_Supplied data_.
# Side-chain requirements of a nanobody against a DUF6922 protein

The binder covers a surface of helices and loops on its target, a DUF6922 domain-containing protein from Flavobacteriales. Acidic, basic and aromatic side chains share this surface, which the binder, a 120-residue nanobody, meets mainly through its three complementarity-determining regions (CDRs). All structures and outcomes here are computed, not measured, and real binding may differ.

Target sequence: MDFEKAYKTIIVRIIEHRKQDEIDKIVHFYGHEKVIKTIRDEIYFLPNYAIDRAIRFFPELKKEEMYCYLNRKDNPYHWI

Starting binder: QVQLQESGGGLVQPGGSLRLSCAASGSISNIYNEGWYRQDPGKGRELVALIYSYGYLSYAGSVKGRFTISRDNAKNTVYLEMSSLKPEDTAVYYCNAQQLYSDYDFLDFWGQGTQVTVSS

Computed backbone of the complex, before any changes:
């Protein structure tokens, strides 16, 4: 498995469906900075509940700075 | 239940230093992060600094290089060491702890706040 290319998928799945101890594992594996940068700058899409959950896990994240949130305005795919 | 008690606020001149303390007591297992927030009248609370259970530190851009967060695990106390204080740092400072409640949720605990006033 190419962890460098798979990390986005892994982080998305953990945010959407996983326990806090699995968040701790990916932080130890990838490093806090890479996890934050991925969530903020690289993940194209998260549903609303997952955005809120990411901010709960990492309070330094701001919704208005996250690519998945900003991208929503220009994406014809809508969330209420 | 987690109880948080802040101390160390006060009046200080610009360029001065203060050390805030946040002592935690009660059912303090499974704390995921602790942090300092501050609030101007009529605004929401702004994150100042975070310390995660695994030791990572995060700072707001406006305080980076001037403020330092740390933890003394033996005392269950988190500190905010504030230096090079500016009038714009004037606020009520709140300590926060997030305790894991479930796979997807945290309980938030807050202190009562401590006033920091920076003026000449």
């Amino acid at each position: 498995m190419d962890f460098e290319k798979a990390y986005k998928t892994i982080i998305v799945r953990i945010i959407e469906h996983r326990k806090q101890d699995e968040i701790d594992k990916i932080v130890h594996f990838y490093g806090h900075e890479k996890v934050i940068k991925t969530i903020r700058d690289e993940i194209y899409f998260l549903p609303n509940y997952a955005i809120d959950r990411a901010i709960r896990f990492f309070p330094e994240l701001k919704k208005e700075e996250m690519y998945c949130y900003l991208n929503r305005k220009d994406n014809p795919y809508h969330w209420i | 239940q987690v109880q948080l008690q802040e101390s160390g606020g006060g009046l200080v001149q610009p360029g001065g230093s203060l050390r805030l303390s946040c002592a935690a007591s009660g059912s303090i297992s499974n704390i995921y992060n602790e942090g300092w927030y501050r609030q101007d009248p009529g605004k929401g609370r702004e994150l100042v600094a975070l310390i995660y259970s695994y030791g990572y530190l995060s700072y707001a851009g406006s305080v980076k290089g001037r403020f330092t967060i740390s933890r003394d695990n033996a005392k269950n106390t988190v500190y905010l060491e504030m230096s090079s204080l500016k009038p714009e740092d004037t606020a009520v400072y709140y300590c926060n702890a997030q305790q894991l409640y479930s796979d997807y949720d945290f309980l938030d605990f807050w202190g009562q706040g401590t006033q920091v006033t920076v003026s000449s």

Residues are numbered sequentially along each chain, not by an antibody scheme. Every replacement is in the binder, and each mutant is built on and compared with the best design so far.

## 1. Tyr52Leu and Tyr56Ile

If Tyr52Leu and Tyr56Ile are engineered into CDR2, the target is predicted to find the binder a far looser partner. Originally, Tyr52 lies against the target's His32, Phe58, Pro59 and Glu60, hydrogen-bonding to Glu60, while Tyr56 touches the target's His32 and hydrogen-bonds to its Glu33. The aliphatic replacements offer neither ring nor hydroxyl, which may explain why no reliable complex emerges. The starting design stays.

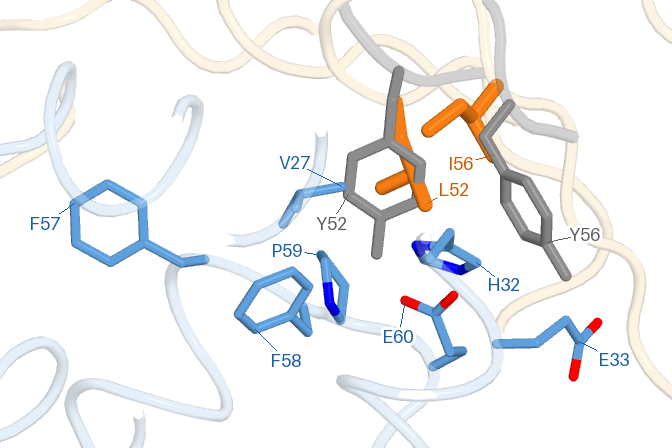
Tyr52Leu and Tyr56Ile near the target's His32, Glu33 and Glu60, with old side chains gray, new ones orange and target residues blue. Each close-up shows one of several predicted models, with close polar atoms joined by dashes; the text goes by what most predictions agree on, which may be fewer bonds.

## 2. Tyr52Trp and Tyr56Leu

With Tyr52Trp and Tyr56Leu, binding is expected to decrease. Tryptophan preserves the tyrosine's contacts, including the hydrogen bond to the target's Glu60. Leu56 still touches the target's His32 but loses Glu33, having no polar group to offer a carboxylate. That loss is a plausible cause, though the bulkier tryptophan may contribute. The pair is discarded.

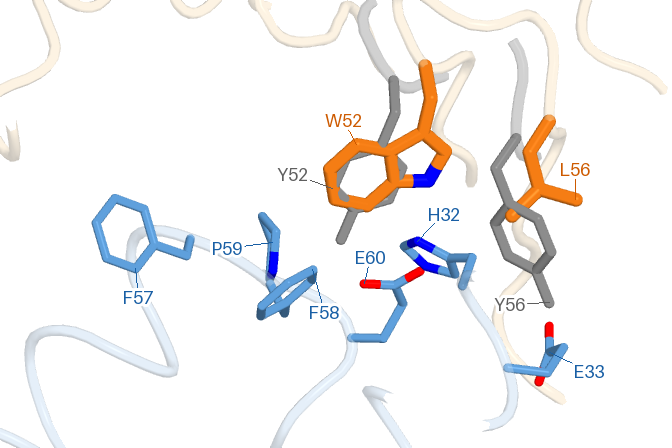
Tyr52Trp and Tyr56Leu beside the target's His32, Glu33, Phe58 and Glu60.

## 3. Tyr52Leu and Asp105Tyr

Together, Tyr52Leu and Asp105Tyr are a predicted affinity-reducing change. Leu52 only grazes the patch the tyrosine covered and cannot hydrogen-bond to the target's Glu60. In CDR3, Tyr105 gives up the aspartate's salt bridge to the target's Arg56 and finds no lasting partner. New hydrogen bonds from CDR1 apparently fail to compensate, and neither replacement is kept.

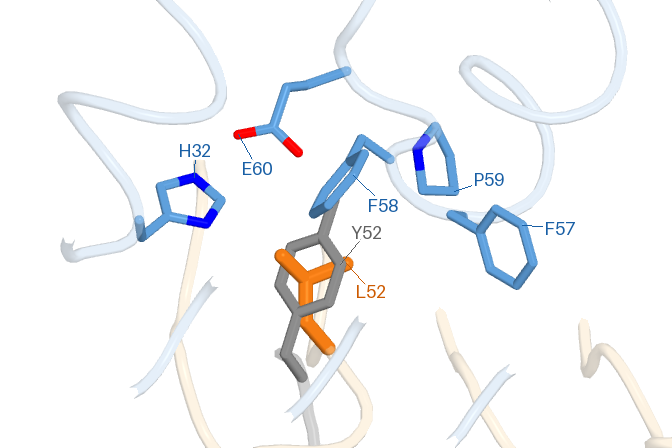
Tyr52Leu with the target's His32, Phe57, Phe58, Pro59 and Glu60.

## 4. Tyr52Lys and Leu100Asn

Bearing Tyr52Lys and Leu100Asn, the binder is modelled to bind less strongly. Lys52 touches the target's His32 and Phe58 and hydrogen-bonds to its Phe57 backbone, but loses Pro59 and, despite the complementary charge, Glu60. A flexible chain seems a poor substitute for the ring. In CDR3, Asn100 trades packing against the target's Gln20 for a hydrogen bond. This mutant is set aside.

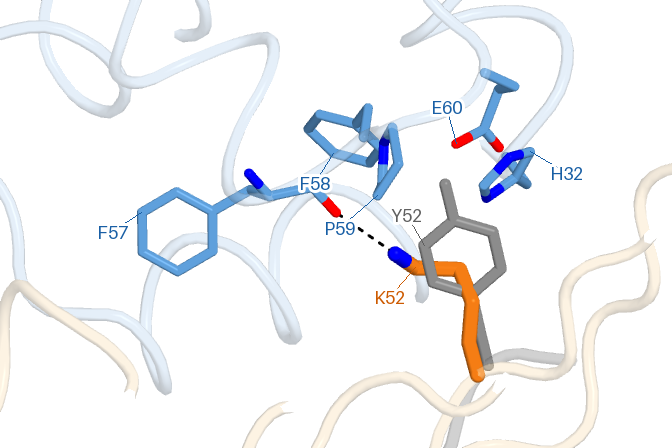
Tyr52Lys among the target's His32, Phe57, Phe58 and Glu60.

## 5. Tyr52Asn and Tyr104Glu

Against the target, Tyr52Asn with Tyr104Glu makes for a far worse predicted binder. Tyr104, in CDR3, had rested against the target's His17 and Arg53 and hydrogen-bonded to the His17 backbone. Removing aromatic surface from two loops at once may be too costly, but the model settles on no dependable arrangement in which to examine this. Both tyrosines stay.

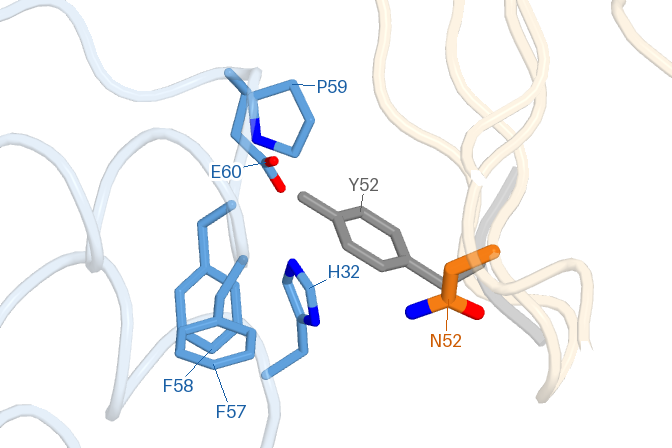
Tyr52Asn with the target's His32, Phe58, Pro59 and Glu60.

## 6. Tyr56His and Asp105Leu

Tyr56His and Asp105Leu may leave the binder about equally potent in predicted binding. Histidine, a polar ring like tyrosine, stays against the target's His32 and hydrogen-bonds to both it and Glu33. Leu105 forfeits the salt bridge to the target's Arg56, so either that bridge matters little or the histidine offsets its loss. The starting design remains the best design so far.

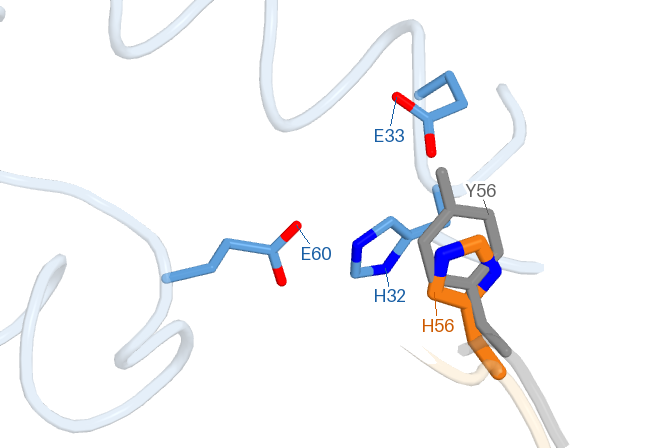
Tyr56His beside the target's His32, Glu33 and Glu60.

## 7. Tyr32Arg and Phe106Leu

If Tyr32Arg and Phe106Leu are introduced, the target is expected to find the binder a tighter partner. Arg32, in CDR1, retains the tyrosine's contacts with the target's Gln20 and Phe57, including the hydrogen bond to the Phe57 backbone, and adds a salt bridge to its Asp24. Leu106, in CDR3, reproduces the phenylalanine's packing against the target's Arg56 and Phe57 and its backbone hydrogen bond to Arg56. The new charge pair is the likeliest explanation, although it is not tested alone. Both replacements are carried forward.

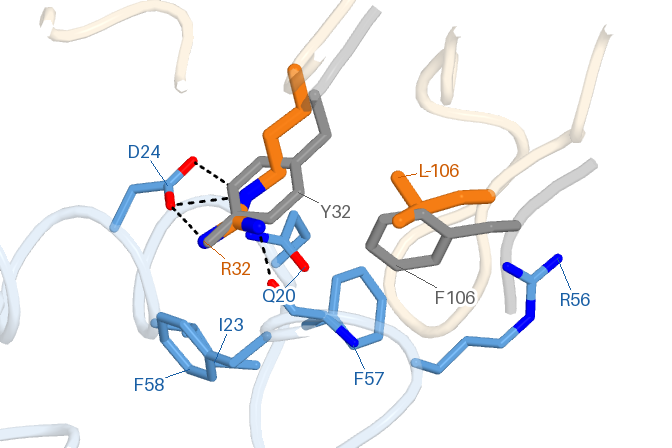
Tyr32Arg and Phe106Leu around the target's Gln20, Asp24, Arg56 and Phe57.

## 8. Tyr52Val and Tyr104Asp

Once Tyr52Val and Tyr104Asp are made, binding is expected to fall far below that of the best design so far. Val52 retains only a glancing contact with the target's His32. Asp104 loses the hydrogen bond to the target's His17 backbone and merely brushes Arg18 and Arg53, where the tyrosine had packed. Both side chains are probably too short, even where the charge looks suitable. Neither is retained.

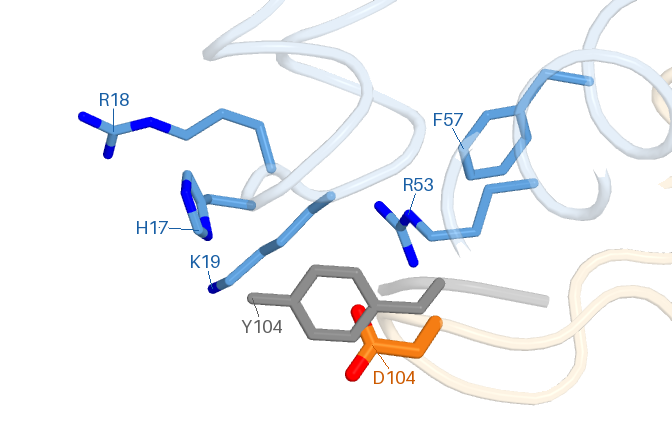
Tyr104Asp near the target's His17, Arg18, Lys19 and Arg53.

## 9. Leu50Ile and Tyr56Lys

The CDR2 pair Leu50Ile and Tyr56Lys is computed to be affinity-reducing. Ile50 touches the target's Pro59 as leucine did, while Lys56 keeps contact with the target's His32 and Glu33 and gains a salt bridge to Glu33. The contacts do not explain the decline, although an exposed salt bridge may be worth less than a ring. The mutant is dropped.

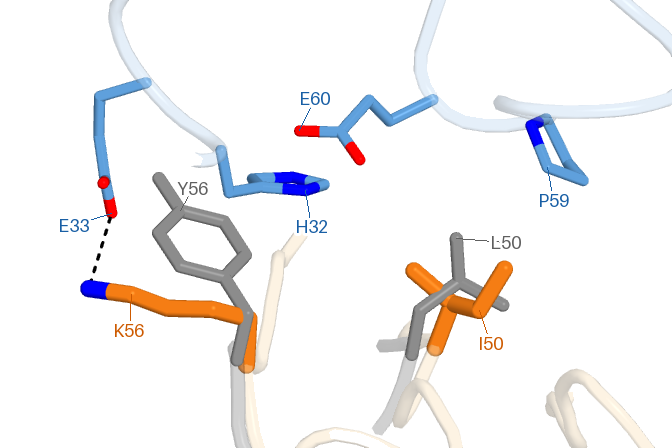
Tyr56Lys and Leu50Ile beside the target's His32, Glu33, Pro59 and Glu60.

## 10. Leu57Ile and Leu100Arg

==

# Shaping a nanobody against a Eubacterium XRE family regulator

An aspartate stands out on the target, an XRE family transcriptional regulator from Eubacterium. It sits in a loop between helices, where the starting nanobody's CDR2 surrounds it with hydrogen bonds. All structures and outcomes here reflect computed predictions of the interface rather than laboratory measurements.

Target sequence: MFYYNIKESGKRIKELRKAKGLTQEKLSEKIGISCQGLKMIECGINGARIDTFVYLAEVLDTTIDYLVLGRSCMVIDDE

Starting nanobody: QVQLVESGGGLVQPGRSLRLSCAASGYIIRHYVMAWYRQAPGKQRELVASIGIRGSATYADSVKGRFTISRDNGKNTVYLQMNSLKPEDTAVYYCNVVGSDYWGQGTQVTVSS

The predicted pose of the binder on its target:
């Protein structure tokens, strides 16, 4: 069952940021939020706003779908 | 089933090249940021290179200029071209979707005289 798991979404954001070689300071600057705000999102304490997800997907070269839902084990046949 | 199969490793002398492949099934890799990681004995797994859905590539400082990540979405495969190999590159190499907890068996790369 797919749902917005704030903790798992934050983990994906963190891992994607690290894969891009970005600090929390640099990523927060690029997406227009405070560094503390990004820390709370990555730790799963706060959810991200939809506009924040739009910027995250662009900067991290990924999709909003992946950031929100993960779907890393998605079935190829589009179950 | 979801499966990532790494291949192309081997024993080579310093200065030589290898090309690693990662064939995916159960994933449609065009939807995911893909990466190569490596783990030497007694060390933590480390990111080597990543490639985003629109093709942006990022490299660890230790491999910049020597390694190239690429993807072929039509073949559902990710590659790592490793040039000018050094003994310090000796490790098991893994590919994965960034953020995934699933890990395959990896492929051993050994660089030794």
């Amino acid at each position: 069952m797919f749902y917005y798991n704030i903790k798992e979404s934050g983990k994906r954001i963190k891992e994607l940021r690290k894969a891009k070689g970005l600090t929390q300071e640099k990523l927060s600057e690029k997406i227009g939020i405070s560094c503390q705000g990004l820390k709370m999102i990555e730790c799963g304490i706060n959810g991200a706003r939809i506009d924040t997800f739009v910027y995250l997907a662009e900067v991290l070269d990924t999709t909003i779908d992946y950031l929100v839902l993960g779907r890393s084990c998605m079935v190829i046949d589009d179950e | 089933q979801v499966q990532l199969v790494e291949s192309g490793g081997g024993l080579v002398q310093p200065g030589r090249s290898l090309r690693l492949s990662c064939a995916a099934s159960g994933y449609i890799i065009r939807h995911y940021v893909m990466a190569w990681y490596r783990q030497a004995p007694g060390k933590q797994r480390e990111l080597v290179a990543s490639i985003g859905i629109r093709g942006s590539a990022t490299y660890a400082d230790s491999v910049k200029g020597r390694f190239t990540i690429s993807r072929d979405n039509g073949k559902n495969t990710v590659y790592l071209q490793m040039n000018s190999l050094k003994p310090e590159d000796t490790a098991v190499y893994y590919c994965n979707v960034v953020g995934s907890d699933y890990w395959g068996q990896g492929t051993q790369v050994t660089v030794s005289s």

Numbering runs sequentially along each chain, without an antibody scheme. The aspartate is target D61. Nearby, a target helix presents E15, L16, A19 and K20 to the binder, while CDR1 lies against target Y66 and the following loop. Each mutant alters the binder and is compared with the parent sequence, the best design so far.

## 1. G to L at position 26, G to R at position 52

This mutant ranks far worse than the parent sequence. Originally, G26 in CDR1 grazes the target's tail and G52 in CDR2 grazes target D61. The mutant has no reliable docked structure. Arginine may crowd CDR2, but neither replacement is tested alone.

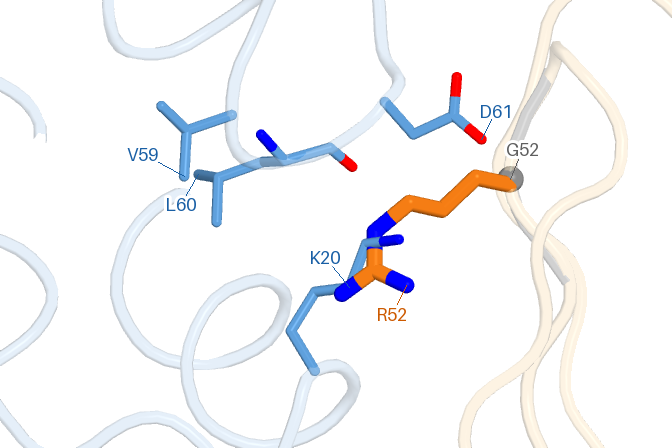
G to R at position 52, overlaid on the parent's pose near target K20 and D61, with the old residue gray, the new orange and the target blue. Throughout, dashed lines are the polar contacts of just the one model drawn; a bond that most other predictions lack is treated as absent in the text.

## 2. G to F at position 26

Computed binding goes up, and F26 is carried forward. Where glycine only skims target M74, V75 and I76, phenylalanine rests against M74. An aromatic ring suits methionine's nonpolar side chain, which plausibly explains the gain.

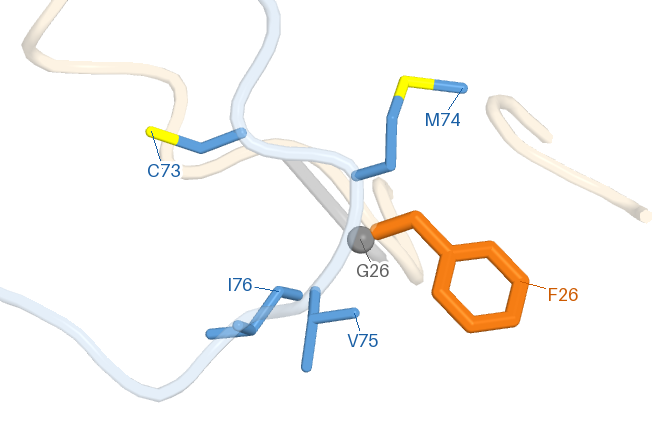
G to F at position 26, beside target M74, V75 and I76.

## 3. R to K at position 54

_What you should do_. Some lines above hold the word "beside". Copy all of them.

_Your response_.
Tyr52Trp and Tyr56Leu beside the target's His32, Glu33, Phe58 and Glu60.
Tyr56His beside the target's His32, Glu33 and Glu60.
Tyr56Lys and Leu50Ile beside the target's His32, Glu33, Pro59 and Glu60.
G to F at position 26, beside target M74, V75 and I76.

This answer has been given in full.